WORK TO COMPLETE
Could you print the stretch of lines below from the one with "Binder Ala18 to" through the one with "In silico complex, binder", exactly as they stand and without any pictures?

Records drawn from a dataset
.....

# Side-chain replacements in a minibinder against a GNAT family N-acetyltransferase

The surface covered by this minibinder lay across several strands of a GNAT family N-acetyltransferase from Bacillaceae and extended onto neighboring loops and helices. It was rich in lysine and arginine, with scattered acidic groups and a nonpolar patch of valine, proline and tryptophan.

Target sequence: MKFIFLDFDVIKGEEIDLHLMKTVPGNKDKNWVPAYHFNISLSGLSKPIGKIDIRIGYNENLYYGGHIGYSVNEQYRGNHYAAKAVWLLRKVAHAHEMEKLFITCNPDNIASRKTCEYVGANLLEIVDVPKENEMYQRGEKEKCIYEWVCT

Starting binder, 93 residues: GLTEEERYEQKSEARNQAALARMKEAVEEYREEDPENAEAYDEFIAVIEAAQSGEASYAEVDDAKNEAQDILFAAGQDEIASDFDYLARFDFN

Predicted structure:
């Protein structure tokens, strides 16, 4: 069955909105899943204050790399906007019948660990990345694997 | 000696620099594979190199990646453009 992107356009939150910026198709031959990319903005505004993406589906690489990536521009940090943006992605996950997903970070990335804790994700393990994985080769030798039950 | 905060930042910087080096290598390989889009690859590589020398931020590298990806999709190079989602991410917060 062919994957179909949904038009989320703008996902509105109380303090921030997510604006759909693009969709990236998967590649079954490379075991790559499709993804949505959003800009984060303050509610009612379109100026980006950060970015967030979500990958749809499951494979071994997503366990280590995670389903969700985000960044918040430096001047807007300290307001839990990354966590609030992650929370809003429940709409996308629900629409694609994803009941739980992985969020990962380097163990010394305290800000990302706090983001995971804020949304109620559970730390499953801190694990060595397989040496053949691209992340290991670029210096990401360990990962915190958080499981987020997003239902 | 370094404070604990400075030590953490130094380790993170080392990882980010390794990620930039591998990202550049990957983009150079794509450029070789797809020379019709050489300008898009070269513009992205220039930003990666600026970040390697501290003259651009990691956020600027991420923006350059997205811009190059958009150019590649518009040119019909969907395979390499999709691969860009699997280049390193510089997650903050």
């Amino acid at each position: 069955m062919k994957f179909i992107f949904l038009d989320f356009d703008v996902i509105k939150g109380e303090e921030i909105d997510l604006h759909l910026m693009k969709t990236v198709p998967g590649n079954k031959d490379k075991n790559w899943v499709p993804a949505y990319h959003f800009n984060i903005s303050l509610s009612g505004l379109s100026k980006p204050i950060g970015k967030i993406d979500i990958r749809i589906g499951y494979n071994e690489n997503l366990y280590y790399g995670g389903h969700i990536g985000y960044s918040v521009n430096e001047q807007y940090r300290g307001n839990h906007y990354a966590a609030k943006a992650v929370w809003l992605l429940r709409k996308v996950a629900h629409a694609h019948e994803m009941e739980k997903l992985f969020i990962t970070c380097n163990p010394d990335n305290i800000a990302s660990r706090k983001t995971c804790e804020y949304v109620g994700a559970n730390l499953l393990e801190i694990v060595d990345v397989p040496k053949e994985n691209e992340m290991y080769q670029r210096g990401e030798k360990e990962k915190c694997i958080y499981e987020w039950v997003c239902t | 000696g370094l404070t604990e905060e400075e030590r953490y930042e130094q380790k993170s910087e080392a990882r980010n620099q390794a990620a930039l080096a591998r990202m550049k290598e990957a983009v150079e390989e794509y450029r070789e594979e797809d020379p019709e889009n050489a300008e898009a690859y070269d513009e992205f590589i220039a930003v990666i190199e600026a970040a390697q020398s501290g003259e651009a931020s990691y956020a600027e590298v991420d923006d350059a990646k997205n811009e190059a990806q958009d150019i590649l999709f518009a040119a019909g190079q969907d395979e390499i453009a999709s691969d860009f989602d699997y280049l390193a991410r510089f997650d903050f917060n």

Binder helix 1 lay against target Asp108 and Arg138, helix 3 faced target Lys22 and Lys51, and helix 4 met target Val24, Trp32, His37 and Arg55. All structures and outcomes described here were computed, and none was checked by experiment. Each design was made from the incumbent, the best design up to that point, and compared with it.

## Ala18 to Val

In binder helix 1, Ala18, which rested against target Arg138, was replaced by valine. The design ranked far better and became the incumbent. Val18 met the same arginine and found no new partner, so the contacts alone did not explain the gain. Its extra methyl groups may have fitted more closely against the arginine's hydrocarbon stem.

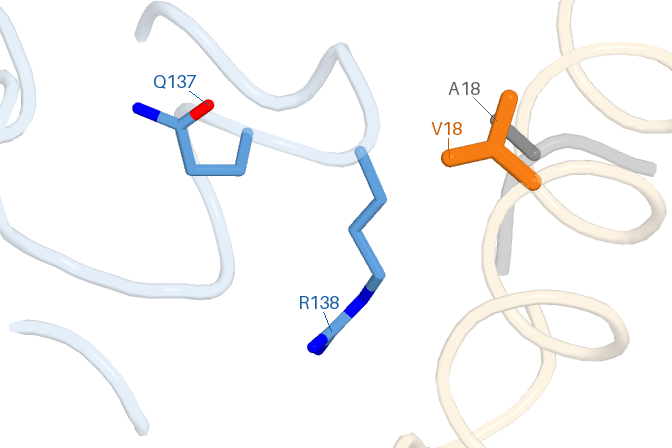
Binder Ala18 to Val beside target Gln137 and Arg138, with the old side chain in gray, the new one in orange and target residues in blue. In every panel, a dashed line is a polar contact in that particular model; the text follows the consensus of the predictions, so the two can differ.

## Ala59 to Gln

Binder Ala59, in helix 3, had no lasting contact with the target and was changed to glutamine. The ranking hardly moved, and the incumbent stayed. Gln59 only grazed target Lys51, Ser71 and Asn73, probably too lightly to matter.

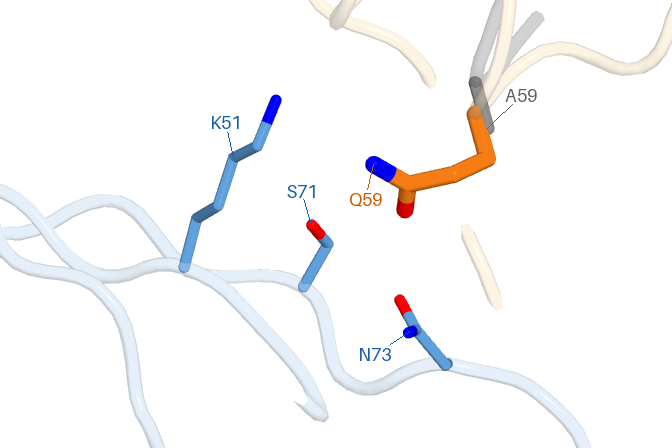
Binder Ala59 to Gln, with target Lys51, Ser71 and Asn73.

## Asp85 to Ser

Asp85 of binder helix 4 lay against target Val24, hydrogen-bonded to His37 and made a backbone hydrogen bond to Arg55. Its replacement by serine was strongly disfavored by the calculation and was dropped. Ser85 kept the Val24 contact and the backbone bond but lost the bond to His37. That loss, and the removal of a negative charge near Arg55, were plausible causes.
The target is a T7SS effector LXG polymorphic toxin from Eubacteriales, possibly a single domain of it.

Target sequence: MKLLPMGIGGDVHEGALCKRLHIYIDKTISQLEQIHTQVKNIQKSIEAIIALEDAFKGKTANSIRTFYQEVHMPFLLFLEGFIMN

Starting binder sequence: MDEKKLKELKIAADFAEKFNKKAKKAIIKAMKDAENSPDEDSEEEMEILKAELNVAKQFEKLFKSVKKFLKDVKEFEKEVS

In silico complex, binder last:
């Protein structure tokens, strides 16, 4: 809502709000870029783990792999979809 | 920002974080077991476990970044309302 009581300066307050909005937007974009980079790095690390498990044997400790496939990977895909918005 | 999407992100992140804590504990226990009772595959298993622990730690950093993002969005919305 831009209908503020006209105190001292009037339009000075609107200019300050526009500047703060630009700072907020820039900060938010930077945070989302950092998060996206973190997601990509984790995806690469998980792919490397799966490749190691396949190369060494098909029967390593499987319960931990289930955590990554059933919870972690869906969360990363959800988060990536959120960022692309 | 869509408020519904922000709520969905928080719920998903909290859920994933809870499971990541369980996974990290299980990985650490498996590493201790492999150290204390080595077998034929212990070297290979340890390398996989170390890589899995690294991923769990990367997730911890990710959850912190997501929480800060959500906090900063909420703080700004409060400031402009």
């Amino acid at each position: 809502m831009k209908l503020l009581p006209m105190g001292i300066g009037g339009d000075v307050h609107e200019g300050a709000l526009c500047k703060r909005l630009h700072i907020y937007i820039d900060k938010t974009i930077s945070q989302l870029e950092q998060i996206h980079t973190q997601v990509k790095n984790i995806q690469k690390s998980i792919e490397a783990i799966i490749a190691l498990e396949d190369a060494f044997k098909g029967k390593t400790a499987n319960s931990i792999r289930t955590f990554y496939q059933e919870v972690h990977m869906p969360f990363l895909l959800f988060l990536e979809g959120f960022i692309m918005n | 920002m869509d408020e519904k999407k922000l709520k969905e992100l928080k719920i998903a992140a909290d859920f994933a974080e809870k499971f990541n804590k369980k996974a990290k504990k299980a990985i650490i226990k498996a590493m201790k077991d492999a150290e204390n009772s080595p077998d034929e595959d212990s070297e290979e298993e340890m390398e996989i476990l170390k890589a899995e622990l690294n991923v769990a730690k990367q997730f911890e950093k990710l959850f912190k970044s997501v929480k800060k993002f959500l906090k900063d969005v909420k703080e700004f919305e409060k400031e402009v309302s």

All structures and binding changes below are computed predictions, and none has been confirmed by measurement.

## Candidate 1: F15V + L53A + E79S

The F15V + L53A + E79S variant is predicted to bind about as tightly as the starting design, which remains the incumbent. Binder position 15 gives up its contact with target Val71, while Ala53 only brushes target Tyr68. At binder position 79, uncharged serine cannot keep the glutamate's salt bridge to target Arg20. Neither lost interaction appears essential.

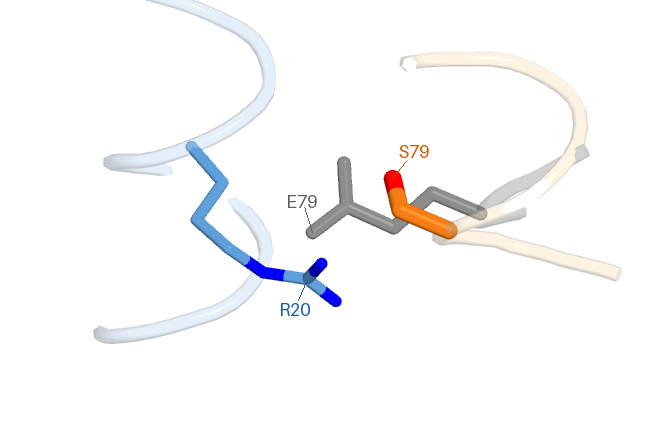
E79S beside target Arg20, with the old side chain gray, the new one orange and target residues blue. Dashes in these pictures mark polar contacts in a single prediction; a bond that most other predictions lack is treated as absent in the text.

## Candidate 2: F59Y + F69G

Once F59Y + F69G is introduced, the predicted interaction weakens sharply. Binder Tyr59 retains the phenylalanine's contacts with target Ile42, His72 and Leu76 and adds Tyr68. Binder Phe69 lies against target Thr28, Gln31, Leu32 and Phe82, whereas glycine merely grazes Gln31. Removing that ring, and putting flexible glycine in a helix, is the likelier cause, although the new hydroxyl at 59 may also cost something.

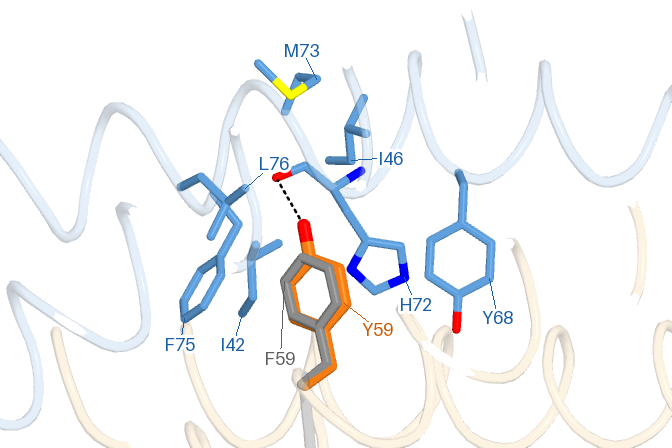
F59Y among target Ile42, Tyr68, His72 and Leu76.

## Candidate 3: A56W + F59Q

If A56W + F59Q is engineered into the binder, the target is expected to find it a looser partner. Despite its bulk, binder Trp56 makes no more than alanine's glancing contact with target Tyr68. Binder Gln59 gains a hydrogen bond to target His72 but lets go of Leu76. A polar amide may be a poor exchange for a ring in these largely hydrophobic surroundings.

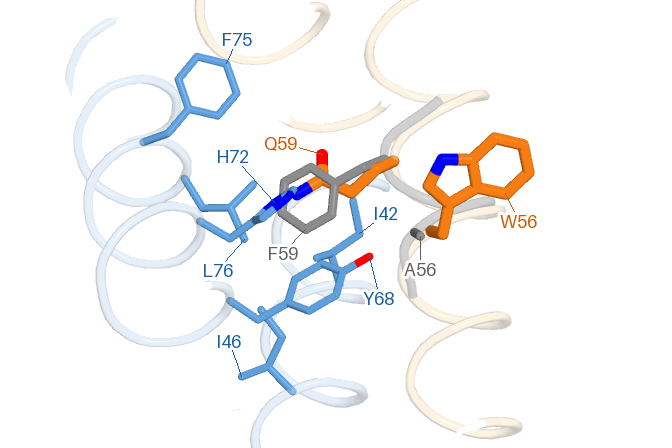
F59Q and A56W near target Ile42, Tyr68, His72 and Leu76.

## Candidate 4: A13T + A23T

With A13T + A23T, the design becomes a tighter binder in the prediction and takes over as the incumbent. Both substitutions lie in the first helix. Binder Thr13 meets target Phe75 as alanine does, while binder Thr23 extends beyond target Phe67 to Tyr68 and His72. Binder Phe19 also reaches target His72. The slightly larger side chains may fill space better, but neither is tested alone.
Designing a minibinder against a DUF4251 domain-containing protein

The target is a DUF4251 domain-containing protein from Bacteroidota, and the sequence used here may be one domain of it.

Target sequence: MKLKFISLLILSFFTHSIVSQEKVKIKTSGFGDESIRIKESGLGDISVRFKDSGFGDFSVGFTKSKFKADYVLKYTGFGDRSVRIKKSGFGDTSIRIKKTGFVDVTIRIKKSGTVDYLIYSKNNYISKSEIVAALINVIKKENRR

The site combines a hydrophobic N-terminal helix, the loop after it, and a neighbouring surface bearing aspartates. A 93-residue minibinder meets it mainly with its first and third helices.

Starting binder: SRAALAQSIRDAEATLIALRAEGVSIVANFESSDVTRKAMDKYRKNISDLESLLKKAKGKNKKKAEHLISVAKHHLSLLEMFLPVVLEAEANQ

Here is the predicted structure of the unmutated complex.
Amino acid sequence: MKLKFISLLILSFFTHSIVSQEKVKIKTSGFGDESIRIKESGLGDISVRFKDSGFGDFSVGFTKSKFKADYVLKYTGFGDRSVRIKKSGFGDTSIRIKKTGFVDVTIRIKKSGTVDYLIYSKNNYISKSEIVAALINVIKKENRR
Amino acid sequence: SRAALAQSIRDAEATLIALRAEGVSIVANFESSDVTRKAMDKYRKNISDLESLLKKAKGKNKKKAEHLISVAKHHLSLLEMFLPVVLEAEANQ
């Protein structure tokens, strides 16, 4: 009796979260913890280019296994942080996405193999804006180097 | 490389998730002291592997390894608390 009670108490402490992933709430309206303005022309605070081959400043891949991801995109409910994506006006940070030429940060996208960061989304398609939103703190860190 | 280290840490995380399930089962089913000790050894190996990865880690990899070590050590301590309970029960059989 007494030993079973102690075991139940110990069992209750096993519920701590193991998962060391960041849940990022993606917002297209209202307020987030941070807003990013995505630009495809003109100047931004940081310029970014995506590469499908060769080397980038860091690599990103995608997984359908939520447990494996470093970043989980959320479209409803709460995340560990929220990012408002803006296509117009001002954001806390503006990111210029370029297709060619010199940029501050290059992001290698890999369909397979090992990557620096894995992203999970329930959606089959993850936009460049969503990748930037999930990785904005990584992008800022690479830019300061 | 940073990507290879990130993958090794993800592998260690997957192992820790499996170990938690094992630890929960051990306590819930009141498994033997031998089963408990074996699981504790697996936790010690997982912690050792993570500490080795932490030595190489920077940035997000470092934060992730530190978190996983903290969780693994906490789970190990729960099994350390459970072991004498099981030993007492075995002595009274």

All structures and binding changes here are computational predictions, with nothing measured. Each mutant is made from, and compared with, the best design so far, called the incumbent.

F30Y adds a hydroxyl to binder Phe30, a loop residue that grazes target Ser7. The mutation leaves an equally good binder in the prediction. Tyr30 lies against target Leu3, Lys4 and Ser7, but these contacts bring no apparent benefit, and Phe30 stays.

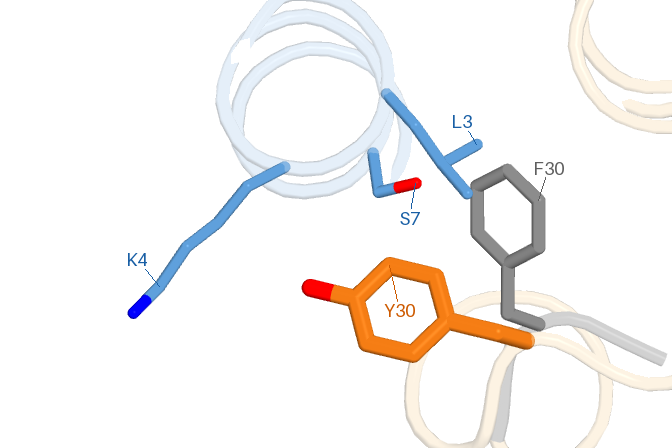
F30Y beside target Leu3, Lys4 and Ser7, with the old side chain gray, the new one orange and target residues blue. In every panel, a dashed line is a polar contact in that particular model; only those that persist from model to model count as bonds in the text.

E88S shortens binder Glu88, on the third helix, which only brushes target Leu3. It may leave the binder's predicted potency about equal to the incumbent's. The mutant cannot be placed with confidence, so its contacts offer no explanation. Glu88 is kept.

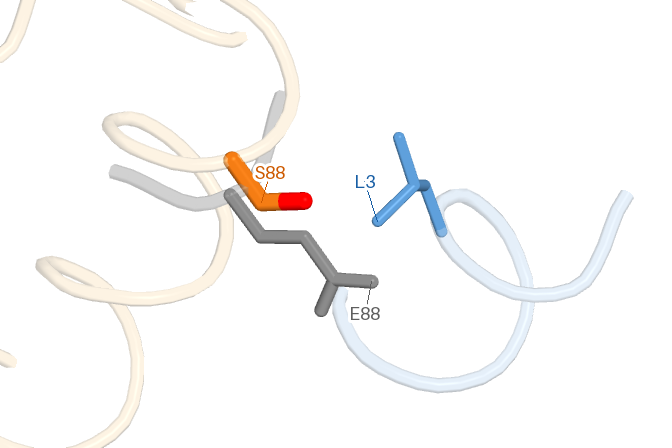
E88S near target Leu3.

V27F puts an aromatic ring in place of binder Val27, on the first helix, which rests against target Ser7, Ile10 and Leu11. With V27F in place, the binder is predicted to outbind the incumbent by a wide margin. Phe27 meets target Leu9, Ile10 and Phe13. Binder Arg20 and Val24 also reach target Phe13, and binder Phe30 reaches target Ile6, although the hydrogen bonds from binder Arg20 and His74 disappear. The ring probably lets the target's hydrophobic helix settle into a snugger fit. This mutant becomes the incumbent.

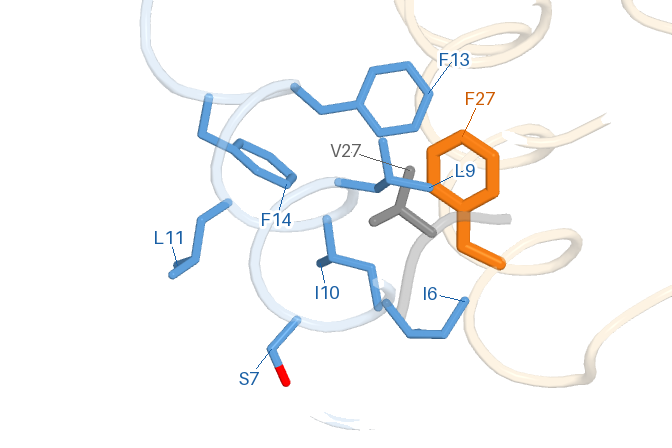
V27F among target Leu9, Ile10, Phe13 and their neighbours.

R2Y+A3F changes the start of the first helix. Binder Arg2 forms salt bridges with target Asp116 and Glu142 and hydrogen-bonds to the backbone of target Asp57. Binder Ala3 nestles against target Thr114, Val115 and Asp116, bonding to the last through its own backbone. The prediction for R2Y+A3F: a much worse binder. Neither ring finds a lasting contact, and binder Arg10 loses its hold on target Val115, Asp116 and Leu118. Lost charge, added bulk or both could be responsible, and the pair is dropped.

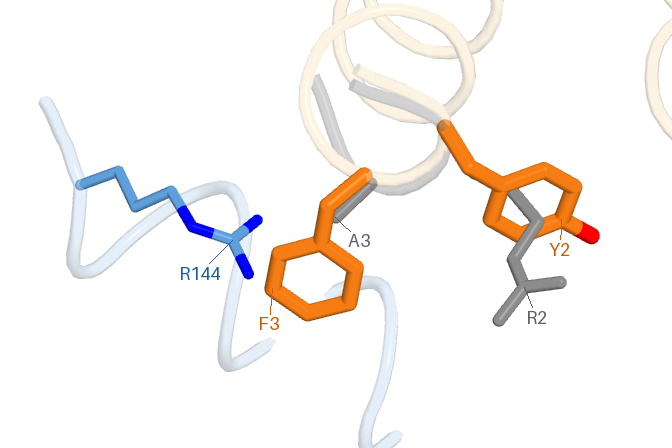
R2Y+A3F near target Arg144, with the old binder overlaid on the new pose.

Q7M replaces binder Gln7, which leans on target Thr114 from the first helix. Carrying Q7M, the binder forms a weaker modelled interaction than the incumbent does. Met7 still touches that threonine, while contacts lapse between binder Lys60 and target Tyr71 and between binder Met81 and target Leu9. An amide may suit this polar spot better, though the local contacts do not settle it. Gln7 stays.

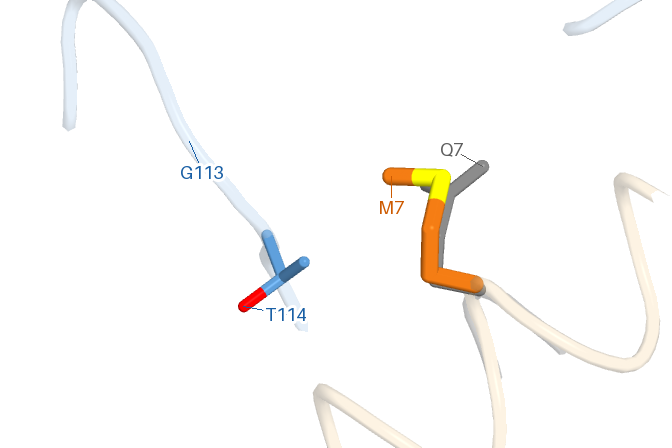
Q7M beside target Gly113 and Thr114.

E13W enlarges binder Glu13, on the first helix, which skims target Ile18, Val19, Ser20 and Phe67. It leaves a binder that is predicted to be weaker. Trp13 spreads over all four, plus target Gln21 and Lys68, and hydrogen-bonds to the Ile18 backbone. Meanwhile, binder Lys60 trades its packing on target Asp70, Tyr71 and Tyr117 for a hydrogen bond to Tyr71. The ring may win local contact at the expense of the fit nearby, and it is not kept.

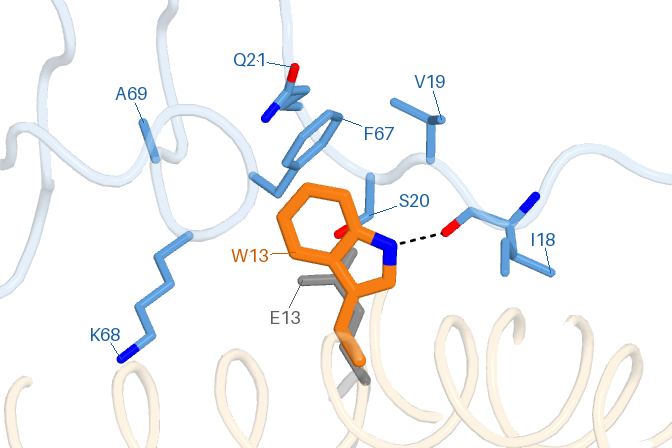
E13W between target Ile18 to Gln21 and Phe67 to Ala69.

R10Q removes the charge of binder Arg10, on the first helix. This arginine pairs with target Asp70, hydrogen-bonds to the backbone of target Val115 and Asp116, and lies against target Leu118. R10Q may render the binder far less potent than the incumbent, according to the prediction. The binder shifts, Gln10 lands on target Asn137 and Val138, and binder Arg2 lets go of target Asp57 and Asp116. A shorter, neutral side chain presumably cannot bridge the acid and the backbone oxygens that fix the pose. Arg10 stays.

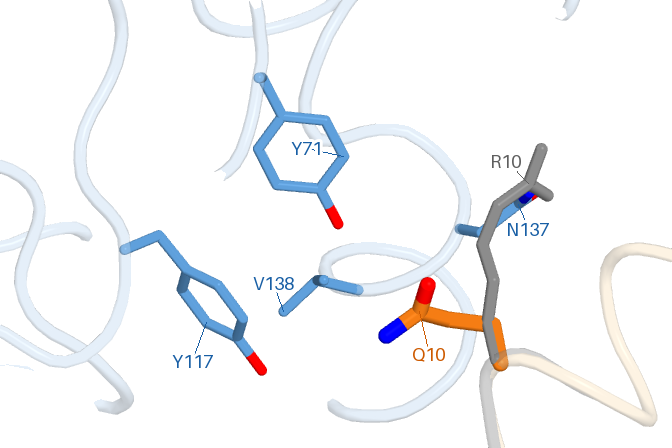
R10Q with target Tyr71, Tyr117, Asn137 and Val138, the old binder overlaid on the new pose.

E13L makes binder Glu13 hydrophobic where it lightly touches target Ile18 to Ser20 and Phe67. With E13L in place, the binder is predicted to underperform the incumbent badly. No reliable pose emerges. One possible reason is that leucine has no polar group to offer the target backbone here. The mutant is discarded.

.....

TASK RESULT
Binder Ala18 to Val beside target Gln137 and Arg138, with the old side chain in gray, the new one in orange and target residues in blue. In every panel, a dashed line is a polar contact in that particular model; the text follows the consensus of the predictions, so the two can differ.

## Ala59 to Gln

Binder Ala59, in helix 3, had no lasting contact with the target and was changed to glutamine. The ranking hardly moved, and the incumbent stayed. Gln59 only grazed target Lys51, Ser71 and Asn73, probably too lightly to matter.

Binder Ala59 to Gln, with target Lys51, Ser71 and Asn73.

## Asp85 to Ser

Asp85 of binder helix 4 lay against target Val24, hydrogen-bonded to His37 and made a backbone hydrogen bond to Arg55. Its replacement by serine was strongly disfavored by the calculation and was dropped. Ser85 kept the Val24 contact and the backbone bond but lost the bond to His37. That loss, and the removal of a negative charge near Arg55, were plausible causes.
The target is a T7SS effector LXG polymorphic toxin from Eubacteriales, possibly a single domain of it.

Target sequence: MKLLPMGIGGDVHEGALCKRLHIYIDKTISQLEQIHTQVKNIQKSIEAIIALEDAFKGKTANSIRTFYQEVHMPFLLFLEGFIMN

Starting binder sequence: MDEKKLKELKIAADFAEKFNKKAKKAIIKAMKDAENSPDEDSEEEMEILKAELNVAKQFEKLFKSVKKFLKDVKEFEKEVS

In silico complex, binder last:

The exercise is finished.